## What is expected
Retype, exactly as written, every line from the one containing "Does H17Y, in" through the last line of the records below, both included; skip the pictures.

-- Opening Marker --

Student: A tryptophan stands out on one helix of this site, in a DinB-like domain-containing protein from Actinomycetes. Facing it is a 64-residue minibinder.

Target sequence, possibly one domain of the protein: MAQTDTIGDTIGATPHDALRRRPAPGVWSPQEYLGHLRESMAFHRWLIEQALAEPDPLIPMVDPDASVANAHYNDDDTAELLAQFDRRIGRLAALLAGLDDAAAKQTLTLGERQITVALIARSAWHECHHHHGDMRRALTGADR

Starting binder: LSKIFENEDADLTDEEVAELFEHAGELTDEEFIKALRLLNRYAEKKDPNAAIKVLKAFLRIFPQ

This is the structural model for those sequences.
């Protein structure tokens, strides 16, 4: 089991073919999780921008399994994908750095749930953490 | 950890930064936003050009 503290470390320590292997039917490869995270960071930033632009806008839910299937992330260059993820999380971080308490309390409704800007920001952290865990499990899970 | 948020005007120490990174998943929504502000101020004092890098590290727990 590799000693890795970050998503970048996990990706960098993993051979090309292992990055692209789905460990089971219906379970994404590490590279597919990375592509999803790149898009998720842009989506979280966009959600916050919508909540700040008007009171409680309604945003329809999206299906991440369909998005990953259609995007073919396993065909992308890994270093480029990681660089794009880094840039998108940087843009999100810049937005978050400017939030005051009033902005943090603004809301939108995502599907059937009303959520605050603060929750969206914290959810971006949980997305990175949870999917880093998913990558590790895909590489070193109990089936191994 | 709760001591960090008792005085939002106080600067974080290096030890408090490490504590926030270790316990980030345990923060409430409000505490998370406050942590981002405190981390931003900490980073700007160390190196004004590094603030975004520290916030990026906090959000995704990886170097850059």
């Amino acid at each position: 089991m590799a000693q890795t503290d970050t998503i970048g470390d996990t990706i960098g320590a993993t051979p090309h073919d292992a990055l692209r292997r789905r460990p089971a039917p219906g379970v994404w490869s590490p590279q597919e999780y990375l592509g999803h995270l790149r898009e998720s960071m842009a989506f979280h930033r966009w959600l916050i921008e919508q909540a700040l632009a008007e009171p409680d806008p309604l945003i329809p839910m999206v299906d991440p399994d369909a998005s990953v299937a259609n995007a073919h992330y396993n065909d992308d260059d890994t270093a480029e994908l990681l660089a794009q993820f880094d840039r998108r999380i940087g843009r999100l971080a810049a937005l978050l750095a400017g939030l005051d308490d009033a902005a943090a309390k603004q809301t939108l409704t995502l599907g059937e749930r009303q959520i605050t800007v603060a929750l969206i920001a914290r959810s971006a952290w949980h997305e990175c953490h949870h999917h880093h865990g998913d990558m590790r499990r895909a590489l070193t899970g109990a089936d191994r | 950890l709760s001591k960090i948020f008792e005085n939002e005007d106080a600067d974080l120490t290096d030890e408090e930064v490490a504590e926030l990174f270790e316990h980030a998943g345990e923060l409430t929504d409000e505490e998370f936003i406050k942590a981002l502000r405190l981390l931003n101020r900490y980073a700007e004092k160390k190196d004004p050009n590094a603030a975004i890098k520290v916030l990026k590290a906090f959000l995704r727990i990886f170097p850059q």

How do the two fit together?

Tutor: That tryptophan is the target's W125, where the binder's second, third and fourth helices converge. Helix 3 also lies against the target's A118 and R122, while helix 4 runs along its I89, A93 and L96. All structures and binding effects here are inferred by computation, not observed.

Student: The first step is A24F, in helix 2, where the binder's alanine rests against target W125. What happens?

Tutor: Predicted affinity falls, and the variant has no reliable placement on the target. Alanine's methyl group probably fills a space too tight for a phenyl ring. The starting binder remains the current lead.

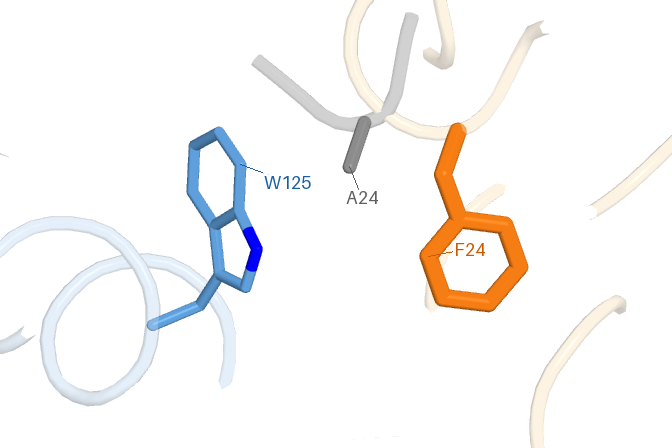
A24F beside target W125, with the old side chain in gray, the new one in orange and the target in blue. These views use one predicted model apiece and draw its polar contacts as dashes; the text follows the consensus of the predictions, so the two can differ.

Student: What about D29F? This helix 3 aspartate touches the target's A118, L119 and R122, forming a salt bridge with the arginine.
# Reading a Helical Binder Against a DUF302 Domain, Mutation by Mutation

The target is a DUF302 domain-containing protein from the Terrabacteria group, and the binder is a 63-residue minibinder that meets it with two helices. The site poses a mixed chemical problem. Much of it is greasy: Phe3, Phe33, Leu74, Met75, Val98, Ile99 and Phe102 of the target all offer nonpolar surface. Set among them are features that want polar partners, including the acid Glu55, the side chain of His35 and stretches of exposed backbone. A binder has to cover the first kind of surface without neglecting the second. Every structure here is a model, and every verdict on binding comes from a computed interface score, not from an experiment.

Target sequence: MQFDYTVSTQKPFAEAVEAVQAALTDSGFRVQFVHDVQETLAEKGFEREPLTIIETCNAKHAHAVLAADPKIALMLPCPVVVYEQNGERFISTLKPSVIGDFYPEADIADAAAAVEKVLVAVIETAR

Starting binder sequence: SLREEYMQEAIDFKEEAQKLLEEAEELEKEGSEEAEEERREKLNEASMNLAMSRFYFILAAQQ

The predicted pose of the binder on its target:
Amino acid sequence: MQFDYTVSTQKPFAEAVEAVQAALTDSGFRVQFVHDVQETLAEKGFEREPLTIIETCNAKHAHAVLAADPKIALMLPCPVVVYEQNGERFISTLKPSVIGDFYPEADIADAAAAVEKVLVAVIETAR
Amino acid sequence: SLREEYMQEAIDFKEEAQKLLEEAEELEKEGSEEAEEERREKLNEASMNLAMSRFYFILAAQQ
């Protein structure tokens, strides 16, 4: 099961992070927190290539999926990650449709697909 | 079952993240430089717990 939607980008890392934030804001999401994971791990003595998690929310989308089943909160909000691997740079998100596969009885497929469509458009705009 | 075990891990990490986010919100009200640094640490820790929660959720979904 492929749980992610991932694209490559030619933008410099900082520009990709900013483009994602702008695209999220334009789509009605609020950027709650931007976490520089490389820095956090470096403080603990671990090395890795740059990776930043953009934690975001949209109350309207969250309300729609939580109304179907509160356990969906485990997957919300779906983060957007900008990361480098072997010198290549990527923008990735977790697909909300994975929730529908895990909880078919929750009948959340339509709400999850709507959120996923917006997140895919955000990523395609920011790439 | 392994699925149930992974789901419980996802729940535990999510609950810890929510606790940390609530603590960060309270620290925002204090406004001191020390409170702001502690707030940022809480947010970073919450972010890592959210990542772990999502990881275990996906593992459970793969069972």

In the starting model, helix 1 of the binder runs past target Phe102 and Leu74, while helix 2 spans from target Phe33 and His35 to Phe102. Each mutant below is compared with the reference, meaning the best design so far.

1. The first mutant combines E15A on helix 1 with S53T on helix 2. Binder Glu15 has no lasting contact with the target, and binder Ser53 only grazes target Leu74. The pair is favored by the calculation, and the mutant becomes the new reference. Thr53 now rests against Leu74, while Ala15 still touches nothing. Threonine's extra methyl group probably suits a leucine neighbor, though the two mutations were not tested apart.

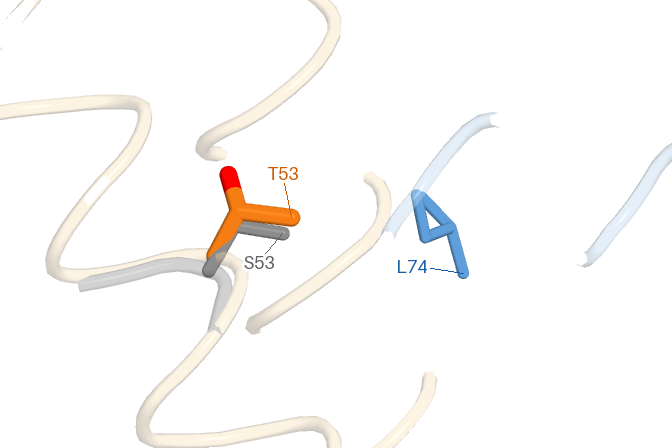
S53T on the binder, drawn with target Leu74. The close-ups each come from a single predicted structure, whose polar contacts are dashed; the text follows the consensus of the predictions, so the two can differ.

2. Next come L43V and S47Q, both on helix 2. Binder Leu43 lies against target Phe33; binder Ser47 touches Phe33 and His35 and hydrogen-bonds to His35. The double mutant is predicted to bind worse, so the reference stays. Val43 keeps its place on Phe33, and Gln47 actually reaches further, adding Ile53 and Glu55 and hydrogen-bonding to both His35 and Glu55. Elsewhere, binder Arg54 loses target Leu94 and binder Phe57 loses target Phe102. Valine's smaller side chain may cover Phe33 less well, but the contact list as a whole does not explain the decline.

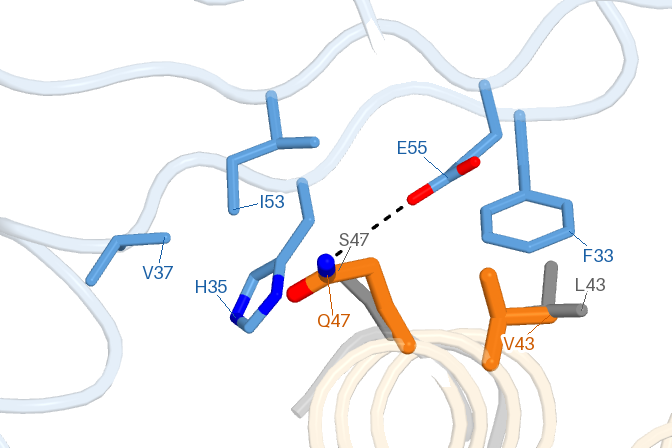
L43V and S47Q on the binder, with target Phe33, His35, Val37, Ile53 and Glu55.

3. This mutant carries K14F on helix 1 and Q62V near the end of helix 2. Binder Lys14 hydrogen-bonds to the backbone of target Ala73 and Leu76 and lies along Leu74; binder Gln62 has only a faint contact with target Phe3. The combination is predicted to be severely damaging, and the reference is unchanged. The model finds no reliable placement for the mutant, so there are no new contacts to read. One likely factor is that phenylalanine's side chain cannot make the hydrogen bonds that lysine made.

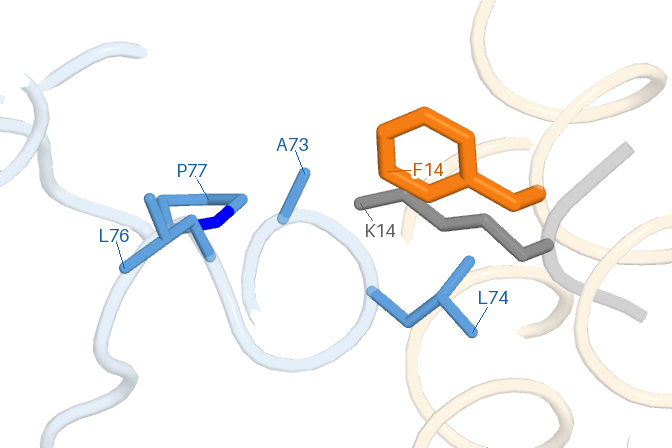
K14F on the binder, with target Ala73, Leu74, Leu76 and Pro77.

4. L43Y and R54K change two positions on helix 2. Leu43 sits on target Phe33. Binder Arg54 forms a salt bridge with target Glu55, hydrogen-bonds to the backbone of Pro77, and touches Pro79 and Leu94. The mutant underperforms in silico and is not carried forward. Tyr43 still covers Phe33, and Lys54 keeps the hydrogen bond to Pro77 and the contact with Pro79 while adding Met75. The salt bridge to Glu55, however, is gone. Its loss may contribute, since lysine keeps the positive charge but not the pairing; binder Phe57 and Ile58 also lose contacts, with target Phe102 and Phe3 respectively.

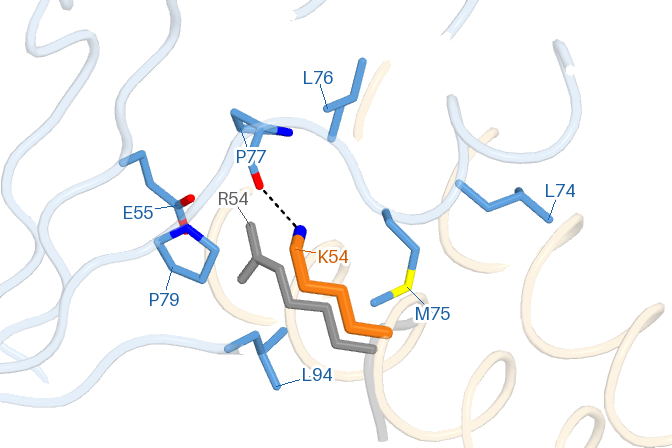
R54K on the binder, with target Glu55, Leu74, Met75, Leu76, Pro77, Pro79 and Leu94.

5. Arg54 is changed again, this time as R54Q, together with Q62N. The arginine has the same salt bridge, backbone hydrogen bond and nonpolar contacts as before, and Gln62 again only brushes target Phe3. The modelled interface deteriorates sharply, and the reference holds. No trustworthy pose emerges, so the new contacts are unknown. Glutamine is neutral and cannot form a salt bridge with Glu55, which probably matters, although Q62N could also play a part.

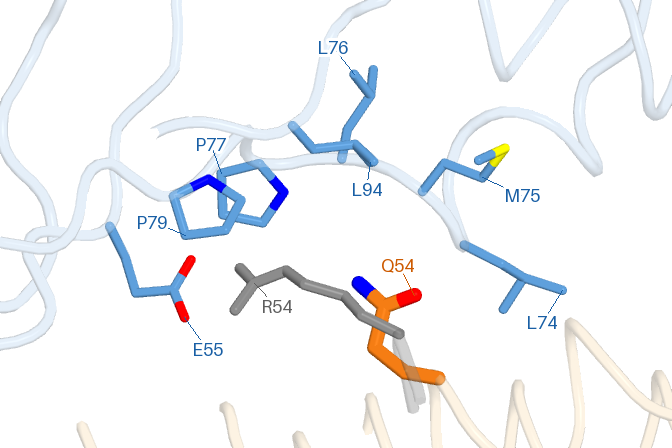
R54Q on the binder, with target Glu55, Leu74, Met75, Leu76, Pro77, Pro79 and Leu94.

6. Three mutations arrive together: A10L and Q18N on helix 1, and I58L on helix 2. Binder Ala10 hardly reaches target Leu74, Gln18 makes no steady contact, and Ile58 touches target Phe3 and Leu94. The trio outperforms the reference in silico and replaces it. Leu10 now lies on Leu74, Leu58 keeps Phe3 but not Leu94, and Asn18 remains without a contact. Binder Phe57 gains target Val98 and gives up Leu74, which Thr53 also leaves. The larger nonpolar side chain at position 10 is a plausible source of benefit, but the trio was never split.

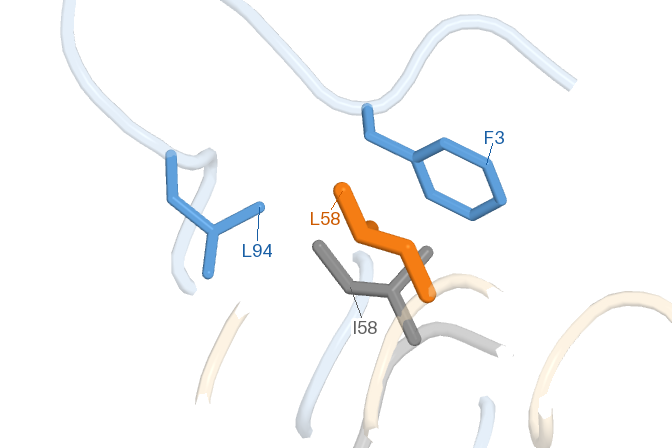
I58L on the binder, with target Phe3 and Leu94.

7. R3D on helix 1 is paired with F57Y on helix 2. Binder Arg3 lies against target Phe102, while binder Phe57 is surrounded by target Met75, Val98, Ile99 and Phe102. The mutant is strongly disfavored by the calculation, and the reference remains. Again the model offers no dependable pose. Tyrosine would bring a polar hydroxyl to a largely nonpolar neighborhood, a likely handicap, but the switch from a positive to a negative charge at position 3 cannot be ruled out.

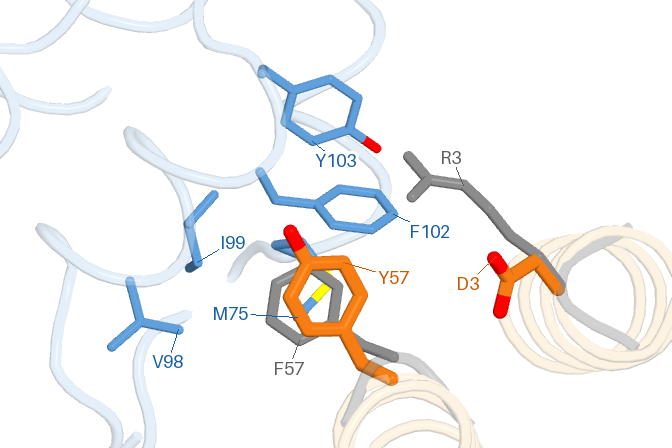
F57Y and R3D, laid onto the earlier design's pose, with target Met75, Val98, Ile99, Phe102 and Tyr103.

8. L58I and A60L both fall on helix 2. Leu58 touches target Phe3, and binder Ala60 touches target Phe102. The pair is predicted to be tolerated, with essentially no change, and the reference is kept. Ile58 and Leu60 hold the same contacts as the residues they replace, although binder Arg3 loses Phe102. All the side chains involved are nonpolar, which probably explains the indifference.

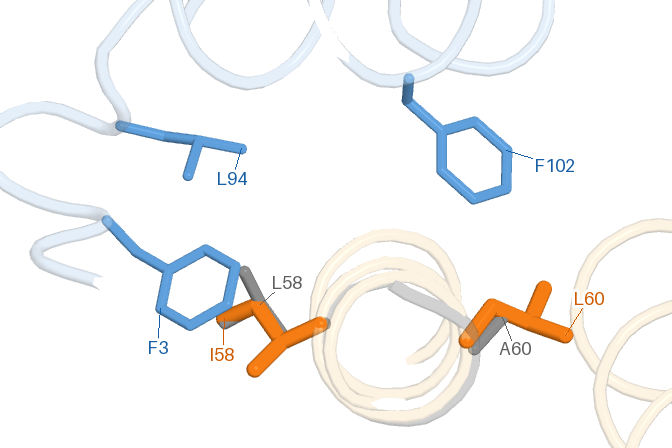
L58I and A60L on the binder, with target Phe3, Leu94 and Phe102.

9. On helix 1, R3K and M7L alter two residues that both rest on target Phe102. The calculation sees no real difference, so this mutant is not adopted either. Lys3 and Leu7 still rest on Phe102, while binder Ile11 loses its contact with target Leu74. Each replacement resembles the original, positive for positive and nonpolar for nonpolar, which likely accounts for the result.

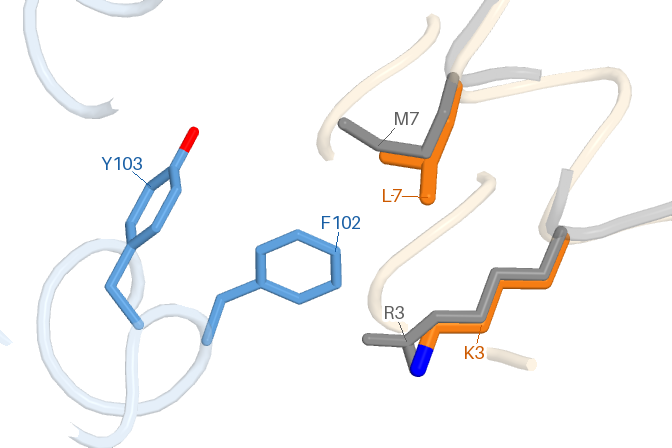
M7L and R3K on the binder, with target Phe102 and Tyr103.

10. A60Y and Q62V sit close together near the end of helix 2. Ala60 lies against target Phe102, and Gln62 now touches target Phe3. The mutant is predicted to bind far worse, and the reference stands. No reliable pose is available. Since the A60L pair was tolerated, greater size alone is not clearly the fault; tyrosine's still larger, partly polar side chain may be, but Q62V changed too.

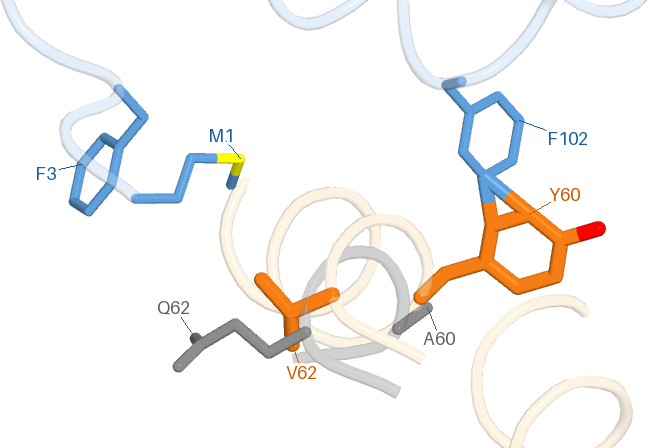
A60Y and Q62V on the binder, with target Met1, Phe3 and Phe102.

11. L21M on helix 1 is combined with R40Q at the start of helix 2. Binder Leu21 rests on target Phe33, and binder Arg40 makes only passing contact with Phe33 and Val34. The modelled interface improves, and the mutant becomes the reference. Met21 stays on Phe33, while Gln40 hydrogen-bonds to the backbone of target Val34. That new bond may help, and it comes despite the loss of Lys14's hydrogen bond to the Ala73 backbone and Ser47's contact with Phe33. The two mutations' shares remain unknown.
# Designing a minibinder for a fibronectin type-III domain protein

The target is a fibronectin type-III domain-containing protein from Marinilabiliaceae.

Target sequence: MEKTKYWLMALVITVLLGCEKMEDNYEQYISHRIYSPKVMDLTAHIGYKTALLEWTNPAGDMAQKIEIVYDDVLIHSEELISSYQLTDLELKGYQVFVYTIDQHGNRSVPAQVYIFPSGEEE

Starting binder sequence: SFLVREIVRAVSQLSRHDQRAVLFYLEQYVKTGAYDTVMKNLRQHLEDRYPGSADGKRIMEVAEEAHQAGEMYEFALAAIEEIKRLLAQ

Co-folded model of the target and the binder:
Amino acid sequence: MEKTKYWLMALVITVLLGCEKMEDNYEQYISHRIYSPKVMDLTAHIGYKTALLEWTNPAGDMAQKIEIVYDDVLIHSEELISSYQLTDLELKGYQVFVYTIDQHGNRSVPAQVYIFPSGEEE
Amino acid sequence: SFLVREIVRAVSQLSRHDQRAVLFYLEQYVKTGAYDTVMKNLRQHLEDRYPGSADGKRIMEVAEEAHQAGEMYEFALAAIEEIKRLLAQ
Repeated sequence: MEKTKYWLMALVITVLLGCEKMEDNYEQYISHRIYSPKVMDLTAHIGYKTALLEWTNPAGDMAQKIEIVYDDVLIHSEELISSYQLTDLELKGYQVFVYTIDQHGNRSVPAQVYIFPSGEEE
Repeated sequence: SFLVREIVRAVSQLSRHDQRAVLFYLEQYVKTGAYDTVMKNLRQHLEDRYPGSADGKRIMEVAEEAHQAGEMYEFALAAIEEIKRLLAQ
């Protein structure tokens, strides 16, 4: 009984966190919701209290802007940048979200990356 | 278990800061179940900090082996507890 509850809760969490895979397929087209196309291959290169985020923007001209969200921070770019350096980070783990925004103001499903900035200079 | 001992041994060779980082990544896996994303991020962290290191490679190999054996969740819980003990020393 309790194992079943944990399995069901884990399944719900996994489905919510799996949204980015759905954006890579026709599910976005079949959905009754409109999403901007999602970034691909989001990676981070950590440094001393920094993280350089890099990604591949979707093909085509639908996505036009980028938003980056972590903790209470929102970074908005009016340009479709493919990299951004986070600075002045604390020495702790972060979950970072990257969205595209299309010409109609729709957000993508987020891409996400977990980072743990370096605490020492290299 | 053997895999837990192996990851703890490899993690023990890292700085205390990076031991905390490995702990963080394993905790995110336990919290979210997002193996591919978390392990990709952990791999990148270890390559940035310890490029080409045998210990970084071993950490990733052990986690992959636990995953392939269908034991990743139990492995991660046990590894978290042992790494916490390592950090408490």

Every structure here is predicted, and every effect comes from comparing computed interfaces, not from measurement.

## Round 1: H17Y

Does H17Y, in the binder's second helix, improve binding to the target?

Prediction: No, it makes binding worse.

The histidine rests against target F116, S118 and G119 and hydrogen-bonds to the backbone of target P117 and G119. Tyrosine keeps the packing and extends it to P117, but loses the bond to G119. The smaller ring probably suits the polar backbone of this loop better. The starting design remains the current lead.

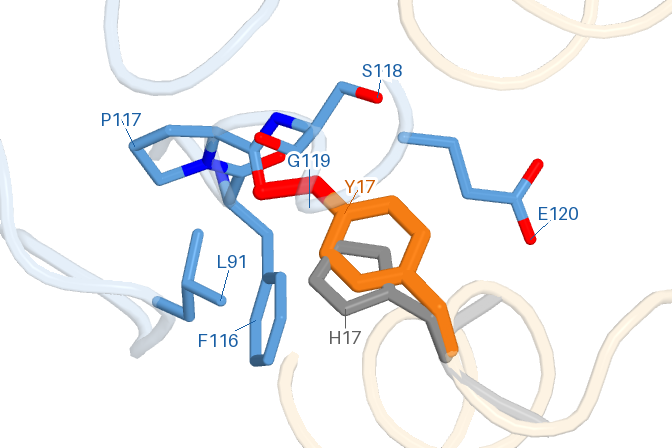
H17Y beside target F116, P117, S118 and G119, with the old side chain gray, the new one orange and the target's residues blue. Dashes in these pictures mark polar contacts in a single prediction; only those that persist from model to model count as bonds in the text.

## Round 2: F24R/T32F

-- Closing Marker --

## Response
Does H17Y, in the binder's second helix, improve binding to the target?

Prediction: No, it makes binding worse.

The histidine rests against target F116, S118 and G119 and hydrogen-bonds to the backbone of target P117 and G119. Tyrosine keeps the packing and extends it to P117, but loses the bond to G119. The smaller ring probably suits the polar backbone of this loop better. The starting design remains the current lead.

H17Y beside target F116, P117, S118 and G119, with the old side chain gray, the new one orange and the target's residues blue. Dashes in these pictures mark polar contacts in a single prediction; only those that persist from model to model count as bonds in the text.

## Round 2: F24R/T32F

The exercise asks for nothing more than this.